Chocolate: Of course, chocolate is infamous for being a powerful food, and even the Aztecs referred to chocolate as "nourishment of the Gods." Chocolate contains phenylethylamine, or PEA, which is the same chemical (similar to amphetamine) released by the brain when people fall in love, producing a euphoric, dreamy feeling.
Coffee: Just the aroma of coffee itself can perk up the senses. Serve it up for your special someone in a demitasse cup to create a special love buzz.
Hummus: Chickpeas, the main ingredient in hummus, were believed to have had aphrodisiac properties in history, and it was noted the Romans often fed chickpeas to their prized
stallions. Put a Mediterranean twist on Valentine's Day and dip bits of pita bread in hummus and hand feed your lover a provocative appetizer.
Ice cream: What could be more indulgent and romantic than lovers spoon-feeding each other vanilla ice cream in bed? The scent of vanilla alone will bring the aura of romance to the room, however, most rich and decadent ice creams will bring bliss to taste buds.
Nuts: Almonds and walnuts have, in the past, been a symbol of fertility. Ancient Romans used them in fertility ceremonies and threw walnuts instead of rice at newlyweds.
Prunes: Did you know prunes are considered an aphrodisiac?

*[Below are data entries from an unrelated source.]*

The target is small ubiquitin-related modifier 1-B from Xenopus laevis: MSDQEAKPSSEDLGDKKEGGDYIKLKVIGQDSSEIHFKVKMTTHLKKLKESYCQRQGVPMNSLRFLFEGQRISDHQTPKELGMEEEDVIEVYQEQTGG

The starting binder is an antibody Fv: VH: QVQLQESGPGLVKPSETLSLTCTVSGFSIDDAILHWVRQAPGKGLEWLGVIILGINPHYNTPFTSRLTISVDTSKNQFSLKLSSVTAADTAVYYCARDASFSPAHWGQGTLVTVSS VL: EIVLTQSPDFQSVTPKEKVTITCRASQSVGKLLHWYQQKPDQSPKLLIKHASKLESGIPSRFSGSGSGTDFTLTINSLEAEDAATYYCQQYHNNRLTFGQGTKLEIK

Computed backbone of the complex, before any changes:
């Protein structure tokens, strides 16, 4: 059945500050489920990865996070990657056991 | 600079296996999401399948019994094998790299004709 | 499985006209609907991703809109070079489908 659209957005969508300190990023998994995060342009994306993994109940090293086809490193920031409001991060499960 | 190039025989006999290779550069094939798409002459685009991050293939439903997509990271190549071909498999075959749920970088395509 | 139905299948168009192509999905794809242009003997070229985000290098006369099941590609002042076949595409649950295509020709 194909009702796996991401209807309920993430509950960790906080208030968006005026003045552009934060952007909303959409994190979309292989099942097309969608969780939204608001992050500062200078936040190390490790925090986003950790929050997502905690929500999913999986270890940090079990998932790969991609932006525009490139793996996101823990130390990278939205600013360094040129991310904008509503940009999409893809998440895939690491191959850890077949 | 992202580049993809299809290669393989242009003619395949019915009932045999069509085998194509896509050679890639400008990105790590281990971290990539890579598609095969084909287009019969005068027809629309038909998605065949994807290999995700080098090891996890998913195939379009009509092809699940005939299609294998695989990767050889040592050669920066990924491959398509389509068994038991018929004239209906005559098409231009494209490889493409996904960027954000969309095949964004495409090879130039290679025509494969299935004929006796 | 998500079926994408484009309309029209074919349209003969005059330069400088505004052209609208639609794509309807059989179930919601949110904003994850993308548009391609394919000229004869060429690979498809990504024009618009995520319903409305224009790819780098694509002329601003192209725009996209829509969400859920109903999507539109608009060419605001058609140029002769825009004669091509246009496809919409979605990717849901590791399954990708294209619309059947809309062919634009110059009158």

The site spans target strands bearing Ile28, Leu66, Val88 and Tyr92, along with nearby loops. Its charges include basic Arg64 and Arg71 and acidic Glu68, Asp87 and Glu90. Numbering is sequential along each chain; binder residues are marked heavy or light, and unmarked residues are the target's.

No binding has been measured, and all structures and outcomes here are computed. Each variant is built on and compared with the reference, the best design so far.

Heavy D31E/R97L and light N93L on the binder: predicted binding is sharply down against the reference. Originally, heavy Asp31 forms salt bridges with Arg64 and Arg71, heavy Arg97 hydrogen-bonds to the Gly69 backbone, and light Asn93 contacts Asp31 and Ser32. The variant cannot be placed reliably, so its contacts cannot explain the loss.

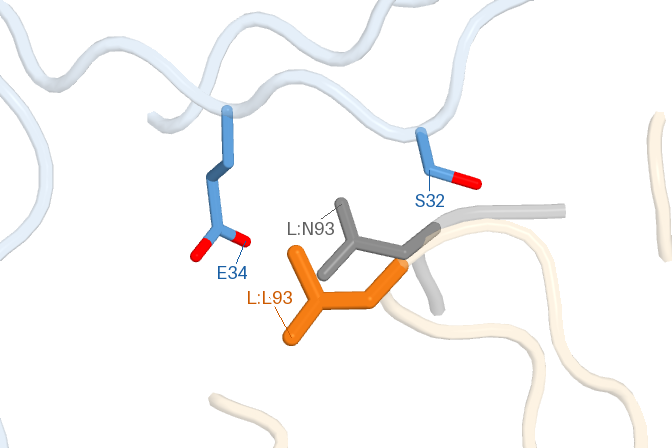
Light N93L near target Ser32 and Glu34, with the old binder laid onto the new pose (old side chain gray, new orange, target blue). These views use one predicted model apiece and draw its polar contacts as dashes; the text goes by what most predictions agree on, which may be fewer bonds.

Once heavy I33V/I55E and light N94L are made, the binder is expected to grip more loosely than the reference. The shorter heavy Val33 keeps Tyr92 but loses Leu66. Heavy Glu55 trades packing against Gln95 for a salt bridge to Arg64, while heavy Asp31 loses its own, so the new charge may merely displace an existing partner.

Legend has it that Eros, the Greek God of love, dipped his arrow in prune juice for extra effect before taking aim on his love targets. Serve a goblet of the silky smooth prune juice as your secret love potion this Valentine's day.
Seafood: Everyone knows that oysters are considered an aphrodisiac, but other kinds of seafood can stir up those amorous feelings as well. Shrimp can be a very romantic food; hand feed them to your lover dribbled with a luscious cocktail sauce to help seduce your lover.